I am also a member of the WSFS Mark Protection Committee and the Worldcon Intellectual Property board, to which I was elected by the 2022 WSFS Business Meeting. I participated in the January 2024 meeting at which Dave McCarty, Ben Yalow and others were censured for events at and subsequent to the Chengdu Worldcon. I make, and will make, no further comment on those discussions.
I was the Hugo administrator in 2017 and 2019, and part of the teams for 2020, 2021 (for a while) and 2022. My record is clear. We were criticised for allowing contested nominees to appear on the final ballot, including Hidden Figures in 2017, Archive of Our Own in 2019, Jeannette Ng’s speech in 2020, the “George R.R. Martin…” blog post in 2021 and Oghenechovwe Donald Ekpeki in 2022. I stand by those decisions. (Two of those contested nominees went on to win.)
Some nominees are ineligible under the rules. I do not like to unilaterally disqualify anyone. Sometimes a nominee will themselves flag up uncertainty about their eligibility to administrators. If preliminary research indicates that there is a problem with eligibility in a particular case, I prefer to engage in dialogue with the relevant creator to get the full picture. This is not always possible, but it is my ideal.

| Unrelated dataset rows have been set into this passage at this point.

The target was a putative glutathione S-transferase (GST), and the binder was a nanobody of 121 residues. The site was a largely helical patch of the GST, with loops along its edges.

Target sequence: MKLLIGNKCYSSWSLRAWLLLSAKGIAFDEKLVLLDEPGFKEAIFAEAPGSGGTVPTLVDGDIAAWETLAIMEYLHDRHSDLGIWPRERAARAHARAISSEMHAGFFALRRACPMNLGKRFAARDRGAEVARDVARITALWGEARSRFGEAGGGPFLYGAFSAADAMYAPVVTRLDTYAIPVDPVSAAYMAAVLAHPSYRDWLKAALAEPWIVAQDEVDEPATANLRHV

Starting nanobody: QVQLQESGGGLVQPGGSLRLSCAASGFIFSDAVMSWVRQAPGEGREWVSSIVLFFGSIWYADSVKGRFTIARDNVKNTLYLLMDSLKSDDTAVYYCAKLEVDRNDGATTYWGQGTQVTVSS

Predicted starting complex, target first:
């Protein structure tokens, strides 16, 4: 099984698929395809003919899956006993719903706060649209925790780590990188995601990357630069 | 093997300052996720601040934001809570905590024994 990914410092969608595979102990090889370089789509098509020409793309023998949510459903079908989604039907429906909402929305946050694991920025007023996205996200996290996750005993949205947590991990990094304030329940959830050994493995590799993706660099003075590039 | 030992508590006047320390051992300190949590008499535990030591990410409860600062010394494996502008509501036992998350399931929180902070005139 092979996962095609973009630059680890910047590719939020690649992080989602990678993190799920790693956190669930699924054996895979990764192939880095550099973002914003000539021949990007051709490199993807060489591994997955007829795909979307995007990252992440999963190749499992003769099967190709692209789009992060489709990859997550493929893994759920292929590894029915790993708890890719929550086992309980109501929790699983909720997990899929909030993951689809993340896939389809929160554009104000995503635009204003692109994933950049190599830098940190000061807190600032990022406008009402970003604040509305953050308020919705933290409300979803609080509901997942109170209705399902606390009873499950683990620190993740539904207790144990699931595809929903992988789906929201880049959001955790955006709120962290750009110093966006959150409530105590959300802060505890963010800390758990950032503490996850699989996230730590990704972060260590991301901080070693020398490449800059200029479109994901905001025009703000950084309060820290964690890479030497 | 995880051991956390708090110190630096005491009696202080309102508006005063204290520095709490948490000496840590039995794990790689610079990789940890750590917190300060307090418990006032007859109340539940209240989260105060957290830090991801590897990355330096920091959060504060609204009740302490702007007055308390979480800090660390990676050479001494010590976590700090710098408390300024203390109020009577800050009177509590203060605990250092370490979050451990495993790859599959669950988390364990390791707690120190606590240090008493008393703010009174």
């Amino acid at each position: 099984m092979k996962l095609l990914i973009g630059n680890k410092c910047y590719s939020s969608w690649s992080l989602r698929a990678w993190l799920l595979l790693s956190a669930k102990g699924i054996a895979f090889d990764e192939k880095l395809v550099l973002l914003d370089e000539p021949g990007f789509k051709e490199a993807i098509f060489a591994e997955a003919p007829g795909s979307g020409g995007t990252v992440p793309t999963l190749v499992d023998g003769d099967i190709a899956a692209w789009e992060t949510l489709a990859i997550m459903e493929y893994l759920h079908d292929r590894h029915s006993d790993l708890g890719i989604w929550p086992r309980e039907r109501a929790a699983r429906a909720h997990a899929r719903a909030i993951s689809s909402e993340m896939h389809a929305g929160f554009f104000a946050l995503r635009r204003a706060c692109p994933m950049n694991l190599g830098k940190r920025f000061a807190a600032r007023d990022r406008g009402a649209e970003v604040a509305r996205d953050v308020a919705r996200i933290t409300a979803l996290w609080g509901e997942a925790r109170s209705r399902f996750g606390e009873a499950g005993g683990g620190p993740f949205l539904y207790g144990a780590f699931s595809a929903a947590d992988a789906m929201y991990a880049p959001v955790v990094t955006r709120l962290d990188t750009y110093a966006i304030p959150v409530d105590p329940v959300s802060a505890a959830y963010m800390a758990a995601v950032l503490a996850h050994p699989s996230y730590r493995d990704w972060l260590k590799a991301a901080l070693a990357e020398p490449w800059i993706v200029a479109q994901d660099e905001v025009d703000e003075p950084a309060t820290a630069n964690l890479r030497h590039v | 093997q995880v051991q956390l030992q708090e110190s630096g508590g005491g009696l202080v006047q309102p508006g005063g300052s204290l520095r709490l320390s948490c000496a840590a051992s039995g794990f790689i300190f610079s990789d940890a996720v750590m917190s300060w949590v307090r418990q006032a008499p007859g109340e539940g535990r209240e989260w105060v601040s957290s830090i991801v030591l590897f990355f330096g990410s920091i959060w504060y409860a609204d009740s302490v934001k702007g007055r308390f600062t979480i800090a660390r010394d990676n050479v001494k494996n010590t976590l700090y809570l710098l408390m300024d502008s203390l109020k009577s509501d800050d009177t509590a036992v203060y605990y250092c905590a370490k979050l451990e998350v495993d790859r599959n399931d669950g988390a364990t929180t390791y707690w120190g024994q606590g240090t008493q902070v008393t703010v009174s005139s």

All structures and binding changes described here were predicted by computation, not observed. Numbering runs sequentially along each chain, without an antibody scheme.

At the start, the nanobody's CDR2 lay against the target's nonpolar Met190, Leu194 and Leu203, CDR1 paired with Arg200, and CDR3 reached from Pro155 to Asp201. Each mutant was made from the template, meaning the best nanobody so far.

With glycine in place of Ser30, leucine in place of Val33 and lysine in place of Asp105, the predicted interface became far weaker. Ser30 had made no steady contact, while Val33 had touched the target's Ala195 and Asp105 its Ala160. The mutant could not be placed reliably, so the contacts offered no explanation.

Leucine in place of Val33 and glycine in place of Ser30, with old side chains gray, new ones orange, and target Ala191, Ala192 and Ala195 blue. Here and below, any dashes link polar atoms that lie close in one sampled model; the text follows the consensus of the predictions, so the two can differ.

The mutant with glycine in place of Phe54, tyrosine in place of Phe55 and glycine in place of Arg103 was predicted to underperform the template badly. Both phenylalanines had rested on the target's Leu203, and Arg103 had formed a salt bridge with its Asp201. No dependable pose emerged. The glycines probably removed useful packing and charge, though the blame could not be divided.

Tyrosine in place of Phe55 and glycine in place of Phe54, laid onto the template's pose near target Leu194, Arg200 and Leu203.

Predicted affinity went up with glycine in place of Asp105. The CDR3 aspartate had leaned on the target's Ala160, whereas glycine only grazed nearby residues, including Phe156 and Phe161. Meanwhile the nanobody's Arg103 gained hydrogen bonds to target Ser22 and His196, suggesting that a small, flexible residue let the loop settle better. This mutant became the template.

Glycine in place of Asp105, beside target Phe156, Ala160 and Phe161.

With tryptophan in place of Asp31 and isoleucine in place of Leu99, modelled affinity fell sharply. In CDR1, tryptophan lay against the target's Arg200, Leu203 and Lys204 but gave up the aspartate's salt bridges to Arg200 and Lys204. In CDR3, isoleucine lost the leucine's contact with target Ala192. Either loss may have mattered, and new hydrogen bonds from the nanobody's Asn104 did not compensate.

Sometimes a book has been published in the wrong year (in my experience, one each in 2019 and 2022). Sometimes we have to juggle between entire TV series and individual episodes which were nominated in different categories (twice in 2020, also in 2021 and 2022); and only two episodes of any one TV series are allowed on the ballot, so if more than two have the numbers, they need to be trimmed down (2017). The same goes for authors (2019).
Sometimes artists do not have an appropriate body of work for the years and categories they had been nominated in (four in 2017, one each in 2021 and 2022). Editors turned out to be ineligible in 2020 (one) and 2022 (four). A Semiprozine nominee in 2017 was not eligible. An Astounding nominee in 2020 had been published too early to qualify. Again, I stand by all of those decisions. I helped administer the Retro Hugos in 2019 (for 1944) and less enthusiastically in 2020 (for 1945), and they bring a whole extra dimension of hassle.
The Glasgow 2024 team and I have committed to publishing, along with the final Hugo ballot, the potential nominees who were ineligible or who declined nomination, and the grounds for any ineligibility decision; and along with the final results of voting, the full statistics as mandated by the constitution and in addition a detailed log of our decisions interpreting the rules. My then team did this in 2017, and we can and will do it again in 2024. Kathryn Duval, who was my deputy in 2017, is my deputy again this year (in a slightly different role) and the entire team is committed to transparency. We are considering some additional steps as well.
There are a lot of discussions going on right now about the future governance of the Hugo Awards, of WSFS and of Worldcon. I am personally concentrating my energy on running a better process in 2024, and won’t have time to engage much in those debates. I do however think that the Hugos are fundamentally Worldcon’s award, and removing them from Worldcon will mean that they are no longer the Hugos. But that is enough for now.